──────── MATERIALS PROVIDED

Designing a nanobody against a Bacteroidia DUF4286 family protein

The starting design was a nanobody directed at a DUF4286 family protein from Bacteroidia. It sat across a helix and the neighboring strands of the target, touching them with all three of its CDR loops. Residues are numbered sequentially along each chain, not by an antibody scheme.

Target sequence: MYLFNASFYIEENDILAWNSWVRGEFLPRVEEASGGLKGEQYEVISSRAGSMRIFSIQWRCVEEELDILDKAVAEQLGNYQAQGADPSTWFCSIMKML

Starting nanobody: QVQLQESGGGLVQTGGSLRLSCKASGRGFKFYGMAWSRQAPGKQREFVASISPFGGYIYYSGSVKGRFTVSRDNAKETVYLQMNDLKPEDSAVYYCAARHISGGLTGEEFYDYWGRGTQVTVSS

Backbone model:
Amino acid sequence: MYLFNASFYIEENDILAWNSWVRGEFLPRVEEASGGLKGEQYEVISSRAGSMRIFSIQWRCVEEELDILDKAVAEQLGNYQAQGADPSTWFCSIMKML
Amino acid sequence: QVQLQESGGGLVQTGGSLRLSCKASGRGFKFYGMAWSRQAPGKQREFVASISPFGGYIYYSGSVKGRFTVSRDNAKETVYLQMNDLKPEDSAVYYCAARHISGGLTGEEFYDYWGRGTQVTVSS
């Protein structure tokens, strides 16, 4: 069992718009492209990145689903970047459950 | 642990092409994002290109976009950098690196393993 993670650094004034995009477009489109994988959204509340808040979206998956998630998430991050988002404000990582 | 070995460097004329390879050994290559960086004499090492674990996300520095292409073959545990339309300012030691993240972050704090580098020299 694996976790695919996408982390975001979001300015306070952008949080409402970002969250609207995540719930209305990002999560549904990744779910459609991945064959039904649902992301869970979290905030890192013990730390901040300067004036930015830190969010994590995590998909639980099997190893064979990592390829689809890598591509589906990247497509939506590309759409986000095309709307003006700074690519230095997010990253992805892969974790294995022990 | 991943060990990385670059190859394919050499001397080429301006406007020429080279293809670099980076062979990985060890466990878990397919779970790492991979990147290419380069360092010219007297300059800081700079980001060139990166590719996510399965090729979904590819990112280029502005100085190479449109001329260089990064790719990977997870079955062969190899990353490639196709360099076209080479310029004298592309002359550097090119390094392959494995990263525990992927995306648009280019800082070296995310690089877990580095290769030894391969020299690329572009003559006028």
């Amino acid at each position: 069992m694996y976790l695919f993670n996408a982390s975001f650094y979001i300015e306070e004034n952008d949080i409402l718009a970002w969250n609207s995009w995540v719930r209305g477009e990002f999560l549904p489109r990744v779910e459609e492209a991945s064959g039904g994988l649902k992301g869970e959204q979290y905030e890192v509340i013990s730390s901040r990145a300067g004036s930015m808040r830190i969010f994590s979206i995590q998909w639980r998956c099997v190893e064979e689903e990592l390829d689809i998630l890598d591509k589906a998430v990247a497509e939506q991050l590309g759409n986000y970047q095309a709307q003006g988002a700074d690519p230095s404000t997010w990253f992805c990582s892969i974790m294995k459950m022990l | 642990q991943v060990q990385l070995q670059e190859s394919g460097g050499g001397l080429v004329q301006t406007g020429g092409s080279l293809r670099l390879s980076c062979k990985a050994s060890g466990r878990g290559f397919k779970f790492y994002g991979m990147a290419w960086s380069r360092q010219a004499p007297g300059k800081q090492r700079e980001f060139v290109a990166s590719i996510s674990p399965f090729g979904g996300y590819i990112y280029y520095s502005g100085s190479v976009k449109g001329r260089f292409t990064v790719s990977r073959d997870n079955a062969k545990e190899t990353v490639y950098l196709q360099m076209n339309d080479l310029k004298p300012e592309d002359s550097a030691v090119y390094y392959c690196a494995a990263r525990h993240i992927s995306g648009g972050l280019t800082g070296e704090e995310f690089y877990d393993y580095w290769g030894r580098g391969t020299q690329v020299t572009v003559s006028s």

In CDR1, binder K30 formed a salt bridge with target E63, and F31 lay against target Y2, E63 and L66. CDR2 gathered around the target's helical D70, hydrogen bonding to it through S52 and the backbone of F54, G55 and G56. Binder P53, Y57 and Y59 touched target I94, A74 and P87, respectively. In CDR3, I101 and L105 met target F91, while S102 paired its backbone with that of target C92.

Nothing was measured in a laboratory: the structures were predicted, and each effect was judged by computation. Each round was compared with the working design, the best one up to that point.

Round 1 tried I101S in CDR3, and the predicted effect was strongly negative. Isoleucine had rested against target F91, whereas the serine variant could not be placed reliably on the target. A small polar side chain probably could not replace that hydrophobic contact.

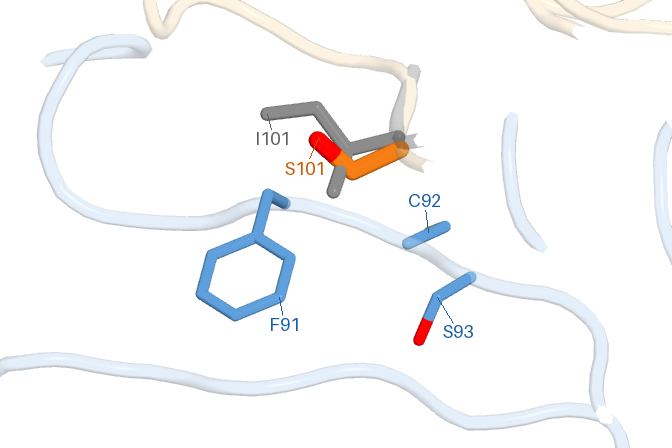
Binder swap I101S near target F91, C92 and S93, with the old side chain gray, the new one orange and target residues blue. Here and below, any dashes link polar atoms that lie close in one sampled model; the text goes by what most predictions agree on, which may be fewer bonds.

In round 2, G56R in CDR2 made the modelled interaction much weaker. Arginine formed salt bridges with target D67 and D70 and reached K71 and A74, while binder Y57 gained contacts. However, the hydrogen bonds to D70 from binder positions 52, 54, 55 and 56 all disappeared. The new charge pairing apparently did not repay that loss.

────────────────

— WHAT TO PRODUCE —
The response must repeat exactly the lines above from the one with "Nothing was measured" through the one with "Binder swap I101S", including both, and must contain no pictures and no other text.

— RESULT FOR THIS TASK —
Nothing was measured in a laboratory: the structures were predicted, and each effect was judged by computation. Each round was compared with the working design, the best one up to that point.

Round 1 tried I101S in CDR3, and the predicted effect was strongly negative. Isoleucine had rested against target F91, whereas the serine variant could not be placed reliably on the target. A small polar side chain probably could not replace that hydrophobic contact.

Binder swap I101S near target F91, C92 and S93, with the old side chain gray, the new one orange and target residues blue. Here and below, any dashes link polar atoms that lie close in one sampled model; the text goes by what most predictions agree on, which may be fewer bonds.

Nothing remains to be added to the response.